Forza Italia, Pagliaro e D’Attis: Trenitalia penalizza il Salento

SALENTO – L’assessore regionale ai Trasporti, Giovanni Giannini, ha partecipato alla presentazione del nuovo orario regionale di Trenitalia. “Le novità – ha detto – sono che abbiamo messo mano a un nuovo orario per efficientare il servizio di trasporto e per velocizzare le linee Lecce-Bari e Foggia-Bari e per rendere più confortevole il percorso per tutti i pendolari”.

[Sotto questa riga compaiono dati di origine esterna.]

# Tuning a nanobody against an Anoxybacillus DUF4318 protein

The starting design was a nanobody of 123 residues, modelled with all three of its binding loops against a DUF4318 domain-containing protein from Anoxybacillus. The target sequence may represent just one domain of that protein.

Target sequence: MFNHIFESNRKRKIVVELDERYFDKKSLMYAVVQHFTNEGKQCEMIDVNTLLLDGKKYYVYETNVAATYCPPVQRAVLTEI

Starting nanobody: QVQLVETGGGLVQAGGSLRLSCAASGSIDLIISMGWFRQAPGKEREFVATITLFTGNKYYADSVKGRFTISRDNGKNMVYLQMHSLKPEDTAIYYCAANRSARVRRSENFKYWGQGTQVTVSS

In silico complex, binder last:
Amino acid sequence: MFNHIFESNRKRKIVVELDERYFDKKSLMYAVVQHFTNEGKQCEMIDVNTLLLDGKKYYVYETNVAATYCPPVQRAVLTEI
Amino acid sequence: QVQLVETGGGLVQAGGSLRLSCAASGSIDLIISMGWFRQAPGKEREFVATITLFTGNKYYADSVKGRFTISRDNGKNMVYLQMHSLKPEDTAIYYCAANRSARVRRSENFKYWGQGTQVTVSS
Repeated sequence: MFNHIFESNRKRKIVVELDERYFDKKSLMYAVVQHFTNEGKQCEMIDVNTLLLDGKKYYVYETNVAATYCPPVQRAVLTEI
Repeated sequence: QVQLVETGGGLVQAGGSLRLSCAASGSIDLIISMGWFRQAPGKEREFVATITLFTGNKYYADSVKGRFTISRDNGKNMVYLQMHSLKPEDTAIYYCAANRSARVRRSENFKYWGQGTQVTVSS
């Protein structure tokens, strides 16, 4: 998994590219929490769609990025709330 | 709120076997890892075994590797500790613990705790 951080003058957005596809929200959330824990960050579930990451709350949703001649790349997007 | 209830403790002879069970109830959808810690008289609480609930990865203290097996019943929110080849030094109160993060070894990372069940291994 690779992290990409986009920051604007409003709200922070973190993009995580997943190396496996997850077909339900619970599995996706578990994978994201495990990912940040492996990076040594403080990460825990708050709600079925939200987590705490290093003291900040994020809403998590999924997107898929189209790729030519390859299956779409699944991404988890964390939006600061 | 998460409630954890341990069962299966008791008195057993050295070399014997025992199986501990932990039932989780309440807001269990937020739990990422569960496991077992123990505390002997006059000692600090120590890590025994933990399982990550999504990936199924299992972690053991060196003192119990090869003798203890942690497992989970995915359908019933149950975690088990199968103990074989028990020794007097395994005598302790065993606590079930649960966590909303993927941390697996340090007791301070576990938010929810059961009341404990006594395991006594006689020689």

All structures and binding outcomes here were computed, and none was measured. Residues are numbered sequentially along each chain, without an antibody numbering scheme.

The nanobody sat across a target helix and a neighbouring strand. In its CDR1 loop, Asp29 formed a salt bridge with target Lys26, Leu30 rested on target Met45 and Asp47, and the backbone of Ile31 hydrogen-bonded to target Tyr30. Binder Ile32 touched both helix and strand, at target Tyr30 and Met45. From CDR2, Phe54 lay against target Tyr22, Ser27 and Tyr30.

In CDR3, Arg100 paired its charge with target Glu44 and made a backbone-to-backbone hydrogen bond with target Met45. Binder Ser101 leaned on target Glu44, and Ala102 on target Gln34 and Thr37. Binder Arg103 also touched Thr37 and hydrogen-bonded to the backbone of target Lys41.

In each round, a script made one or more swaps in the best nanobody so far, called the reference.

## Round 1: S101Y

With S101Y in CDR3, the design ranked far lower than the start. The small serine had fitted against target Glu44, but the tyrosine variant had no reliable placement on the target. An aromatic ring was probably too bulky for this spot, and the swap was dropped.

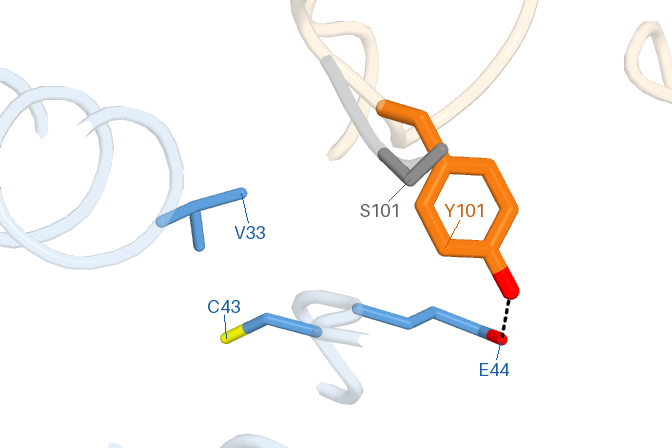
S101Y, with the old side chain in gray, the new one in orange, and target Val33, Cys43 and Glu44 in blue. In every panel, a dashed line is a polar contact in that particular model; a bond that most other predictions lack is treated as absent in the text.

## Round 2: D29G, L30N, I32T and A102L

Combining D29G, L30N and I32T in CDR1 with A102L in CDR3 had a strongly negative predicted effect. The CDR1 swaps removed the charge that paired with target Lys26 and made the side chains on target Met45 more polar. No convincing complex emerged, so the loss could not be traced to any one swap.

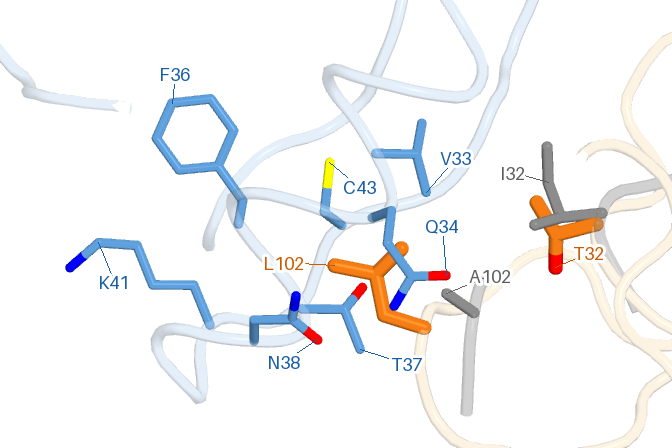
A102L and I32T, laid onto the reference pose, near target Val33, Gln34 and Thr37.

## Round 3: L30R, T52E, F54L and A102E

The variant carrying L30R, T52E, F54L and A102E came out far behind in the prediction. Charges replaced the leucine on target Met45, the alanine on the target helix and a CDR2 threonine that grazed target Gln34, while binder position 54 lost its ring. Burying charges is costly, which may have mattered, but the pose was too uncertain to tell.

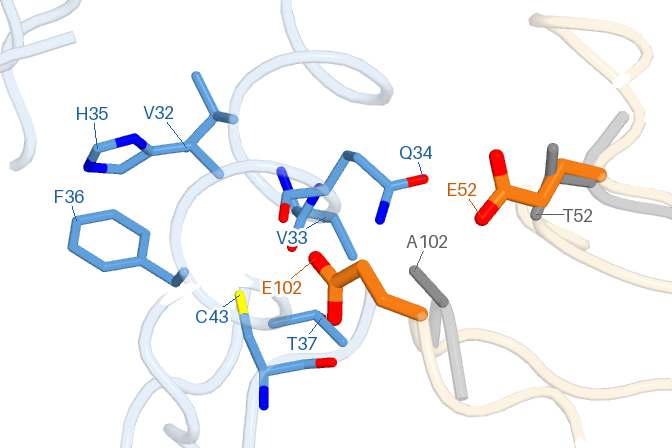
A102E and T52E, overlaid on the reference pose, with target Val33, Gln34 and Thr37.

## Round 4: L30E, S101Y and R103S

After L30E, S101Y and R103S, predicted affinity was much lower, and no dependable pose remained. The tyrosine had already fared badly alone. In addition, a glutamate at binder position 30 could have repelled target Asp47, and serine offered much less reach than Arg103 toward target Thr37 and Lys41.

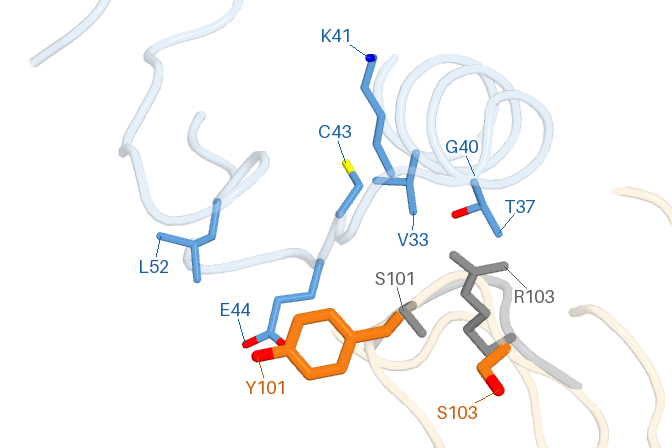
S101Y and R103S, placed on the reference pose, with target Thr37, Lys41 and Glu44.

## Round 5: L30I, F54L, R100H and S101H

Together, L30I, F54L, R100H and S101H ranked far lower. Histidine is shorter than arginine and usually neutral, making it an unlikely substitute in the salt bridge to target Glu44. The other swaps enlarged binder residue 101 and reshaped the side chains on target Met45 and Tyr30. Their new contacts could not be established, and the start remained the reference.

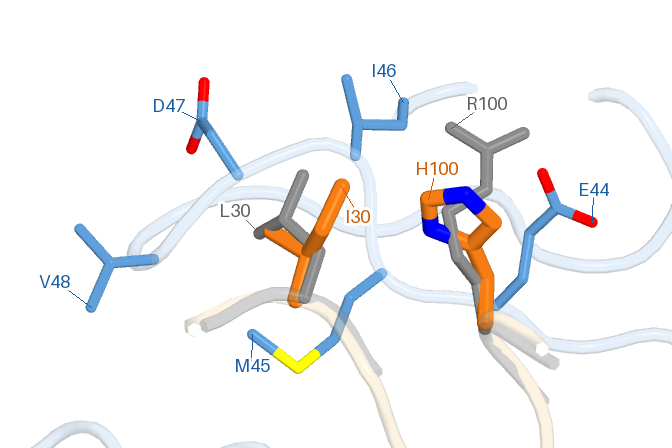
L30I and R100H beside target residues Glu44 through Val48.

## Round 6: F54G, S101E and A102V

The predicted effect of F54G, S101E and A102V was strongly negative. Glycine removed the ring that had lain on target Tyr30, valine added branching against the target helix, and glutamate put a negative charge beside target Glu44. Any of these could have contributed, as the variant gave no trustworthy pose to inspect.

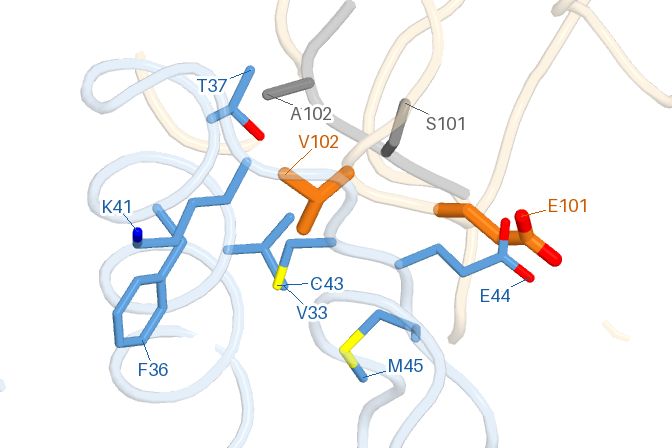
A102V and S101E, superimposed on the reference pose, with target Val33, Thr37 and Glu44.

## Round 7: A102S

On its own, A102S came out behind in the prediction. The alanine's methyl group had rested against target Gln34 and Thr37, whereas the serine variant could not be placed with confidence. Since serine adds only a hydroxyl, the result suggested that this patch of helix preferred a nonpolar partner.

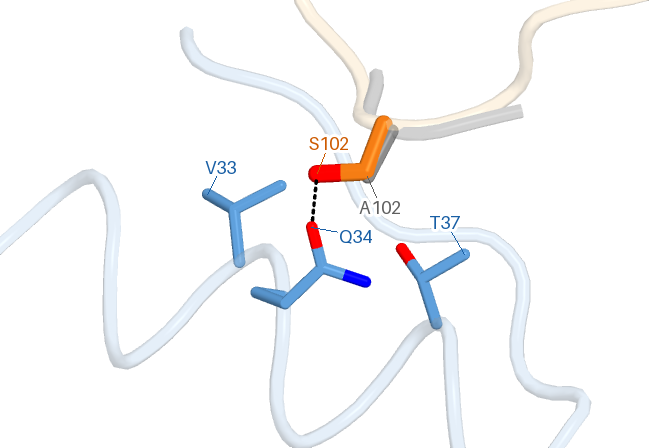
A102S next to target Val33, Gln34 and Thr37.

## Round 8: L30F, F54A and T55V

Di tutt’altro avviso, da Forza Italia, sono il commissario regionale Mauro D’Attis e il dirigente nazionale Paolo Pagliaro. “Il taglio dei Frecciabianca sulla tratta Bari-Lecce -dice D’Attis- a favore di un Frecciarossa (che ha la stessa durata di percorrenza ma con un costo diverso),

la modifica delle fermate e la modifica degli interscambi dei treni regionali sono decisioni che penalizzano fortemente il territorio pugliese ed in particolare i tanti lavoratori e studenti pendolari della tratta Lecce-Bari che usufruiscono quotidianamente del servizio di trasporto ferroviario. Penso alle persone che abitano nel Brindisino o nel Leccese e che lavorano nell’area di Bari, a cui è stata tolta la possibilità di prendere due Frecciabianca nel pomeriggio (ovvero nella fascia oraria dalle 14,25 alle 19,25). In cambio Trenitalia ha introdotto un Frecciarossa (alle ore 17,25) con identici tempi di percorrenza, costo maggiore, e senza l’opportunità per gli abbonati di fruire anche dei treni regionali”.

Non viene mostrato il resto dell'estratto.